Given data START

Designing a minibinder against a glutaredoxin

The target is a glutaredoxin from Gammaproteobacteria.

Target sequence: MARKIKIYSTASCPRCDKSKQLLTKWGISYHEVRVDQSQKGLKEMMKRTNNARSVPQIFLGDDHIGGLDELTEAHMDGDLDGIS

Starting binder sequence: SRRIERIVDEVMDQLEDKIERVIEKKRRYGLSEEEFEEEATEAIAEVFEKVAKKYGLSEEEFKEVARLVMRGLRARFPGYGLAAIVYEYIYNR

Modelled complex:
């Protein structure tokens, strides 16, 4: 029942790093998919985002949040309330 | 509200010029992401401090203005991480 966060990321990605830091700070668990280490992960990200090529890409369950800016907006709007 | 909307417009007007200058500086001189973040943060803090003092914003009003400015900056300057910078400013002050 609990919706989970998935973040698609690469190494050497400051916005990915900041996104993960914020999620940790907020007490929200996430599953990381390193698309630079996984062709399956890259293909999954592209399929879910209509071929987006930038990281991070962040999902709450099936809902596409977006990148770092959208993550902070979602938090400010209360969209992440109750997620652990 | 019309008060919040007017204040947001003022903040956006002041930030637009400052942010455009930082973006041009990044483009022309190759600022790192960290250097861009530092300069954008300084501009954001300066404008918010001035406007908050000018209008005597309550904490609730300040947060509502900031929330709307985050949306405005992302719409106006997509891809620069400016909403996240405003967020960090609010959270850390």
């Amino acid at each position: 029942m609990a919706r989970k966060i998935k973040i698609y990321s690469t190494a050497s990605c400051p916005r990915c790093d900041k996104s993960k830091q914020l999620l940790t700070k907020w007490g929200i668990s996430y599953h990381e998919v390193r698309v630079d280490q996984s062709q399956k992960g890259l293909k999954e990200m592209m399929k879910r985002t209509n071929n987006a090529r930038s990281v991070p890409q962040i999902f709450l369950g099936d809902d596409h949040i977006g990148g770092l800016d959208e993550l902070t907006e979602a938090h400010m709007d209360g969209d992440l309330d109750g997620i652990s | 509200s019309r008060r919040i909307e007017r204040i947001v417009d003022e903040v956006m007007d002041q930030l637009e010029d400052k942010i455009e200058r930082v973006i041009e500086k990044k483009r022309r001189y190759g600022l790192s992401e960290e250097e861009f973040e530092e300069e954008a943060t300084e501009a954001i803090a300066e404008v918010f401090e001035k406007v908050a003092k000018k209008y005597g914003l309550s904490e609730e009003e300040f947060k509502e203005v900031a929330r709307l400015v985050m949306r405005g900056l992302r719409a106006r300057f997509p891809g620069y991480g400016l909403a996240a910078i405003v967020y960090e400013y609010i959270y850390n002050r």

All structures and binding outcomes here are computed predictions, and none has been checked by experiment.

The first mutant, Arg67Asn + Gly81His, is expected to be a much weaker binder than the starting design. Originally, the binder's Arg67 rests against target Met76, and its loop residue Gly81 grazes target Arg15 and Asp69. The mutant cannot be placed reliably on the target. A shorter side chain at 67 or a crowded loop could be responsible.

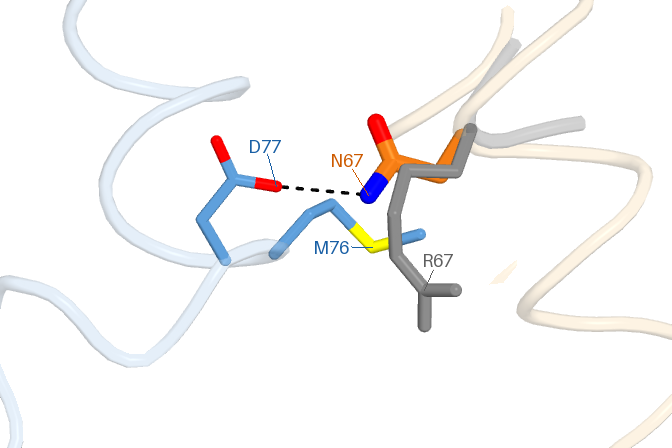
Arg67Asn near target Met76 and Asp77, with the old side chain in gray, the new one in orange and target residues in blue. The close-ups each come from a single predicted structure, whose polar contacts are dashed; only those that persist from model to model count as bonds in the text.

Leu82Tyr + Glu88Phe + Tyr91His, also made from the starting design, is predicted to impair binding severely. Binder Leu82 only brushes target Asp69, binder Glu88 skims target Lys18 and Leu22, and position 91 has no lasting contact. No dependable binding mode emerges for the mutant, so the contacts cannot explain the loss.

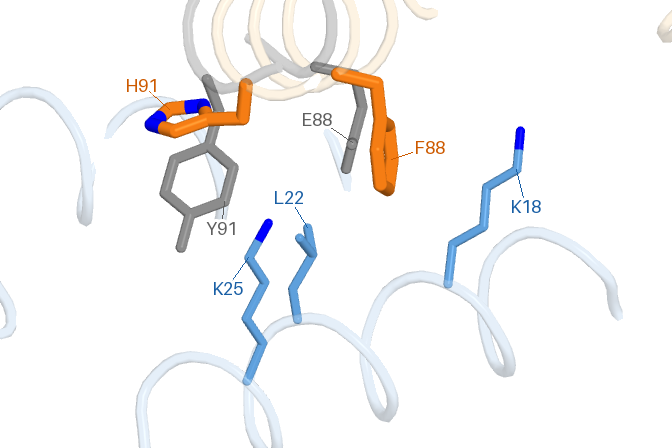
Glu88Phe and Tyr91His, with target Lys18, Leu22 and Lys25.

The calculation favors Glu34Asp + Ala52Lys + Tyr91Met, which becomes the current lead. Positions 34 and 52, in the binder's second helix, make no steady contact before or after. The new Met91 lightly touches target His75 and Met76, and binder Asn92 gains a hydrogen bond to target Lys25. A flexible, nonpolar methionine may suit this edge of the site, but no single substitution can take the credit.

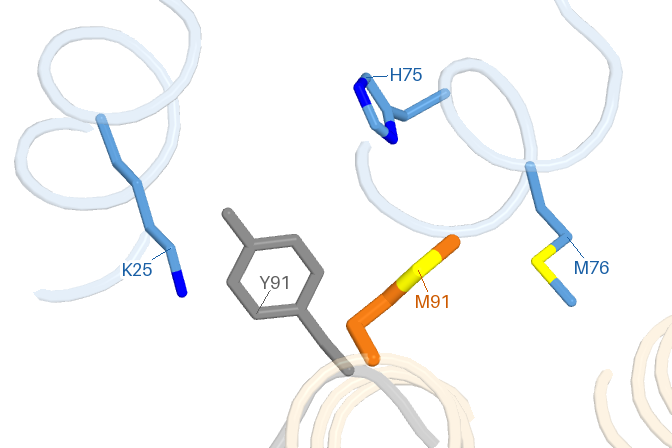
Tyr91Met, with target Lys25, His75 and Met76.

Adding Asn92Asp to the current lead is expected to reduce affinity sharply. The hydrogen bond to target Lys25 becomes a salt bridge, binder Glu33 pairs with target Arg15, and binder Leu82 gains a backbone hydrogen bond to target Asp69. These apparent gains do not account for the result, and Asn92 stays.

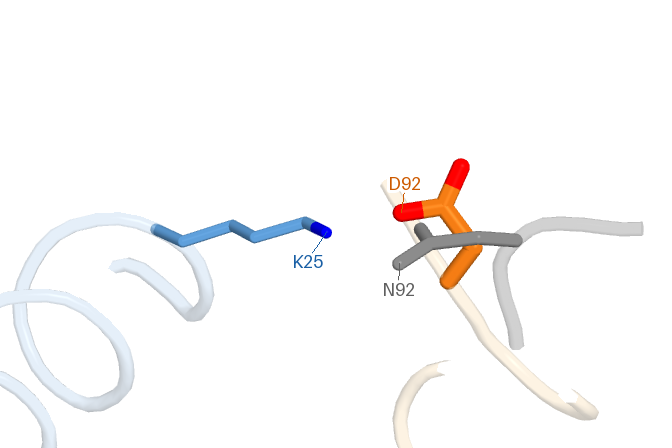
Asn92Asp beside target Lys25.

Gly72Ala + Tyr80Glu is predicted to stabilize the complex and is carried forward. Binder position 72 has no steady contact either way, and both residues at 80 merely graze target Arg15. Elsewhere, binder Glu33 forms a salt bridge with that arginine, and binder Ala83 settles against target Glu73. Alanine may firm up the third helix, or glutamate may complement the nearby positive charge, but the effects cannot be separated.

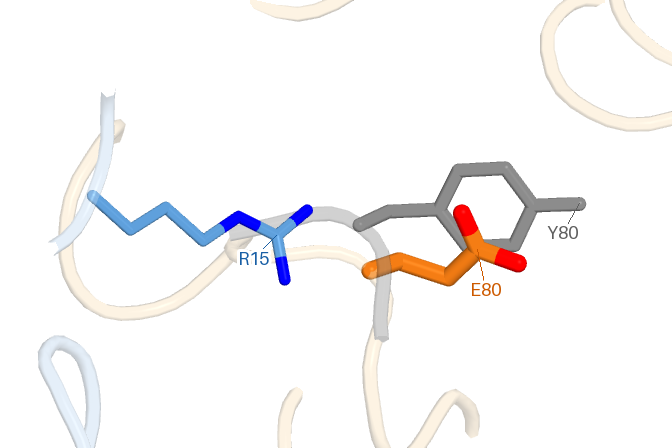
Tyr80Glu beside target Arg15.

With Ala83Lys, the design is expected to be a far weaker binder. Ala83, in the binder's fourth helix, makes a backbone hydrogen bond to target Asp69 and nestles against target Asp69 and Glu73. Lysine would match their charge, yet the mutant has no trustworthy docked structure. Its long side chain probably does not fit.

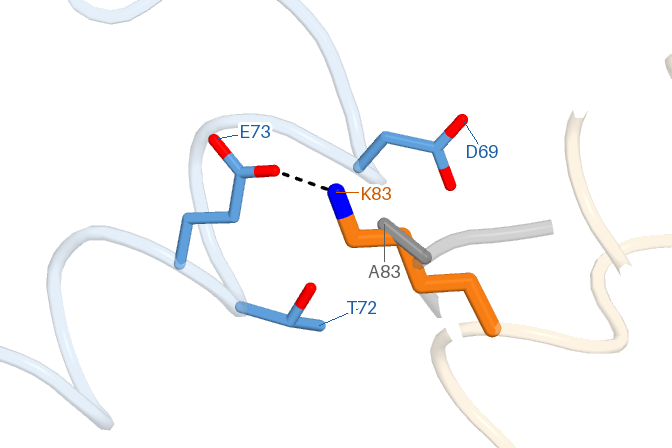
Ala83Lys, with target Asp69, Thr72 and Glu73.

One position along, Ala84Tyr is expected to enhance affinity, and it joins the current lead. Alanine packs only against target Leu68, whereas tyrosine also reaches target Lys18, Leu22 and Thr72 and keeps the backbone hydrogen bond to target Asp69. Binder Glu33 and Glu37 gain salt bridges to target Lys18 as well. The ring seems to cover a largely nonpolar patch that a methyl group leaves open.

Given data END

◆ **What you are asked to do**
Working from the entries above, reproduce exactly and only the lines beginning with the line that has "Tyr91Met, with target Lys25, His75 and Met76." and ending with the line that has "Asn92Asp beside target Lys25."; omit all pictures.

◆ **Answer section**
Tyr91Met, with target Lys25, His75 and Met76.

Adding Asn92Asp to the current lead is expected to reduce affinity sharply. The hydrogen bond to target Lys25 becomes a salt bridge, binder Glu33 pairs with target Arg15, and binder Leu82 gains a backbone hydrogen bond to target Asp69. These apparent gains do not account for the result, and Asn92 stays.

Asn92Asp beside target Lys25.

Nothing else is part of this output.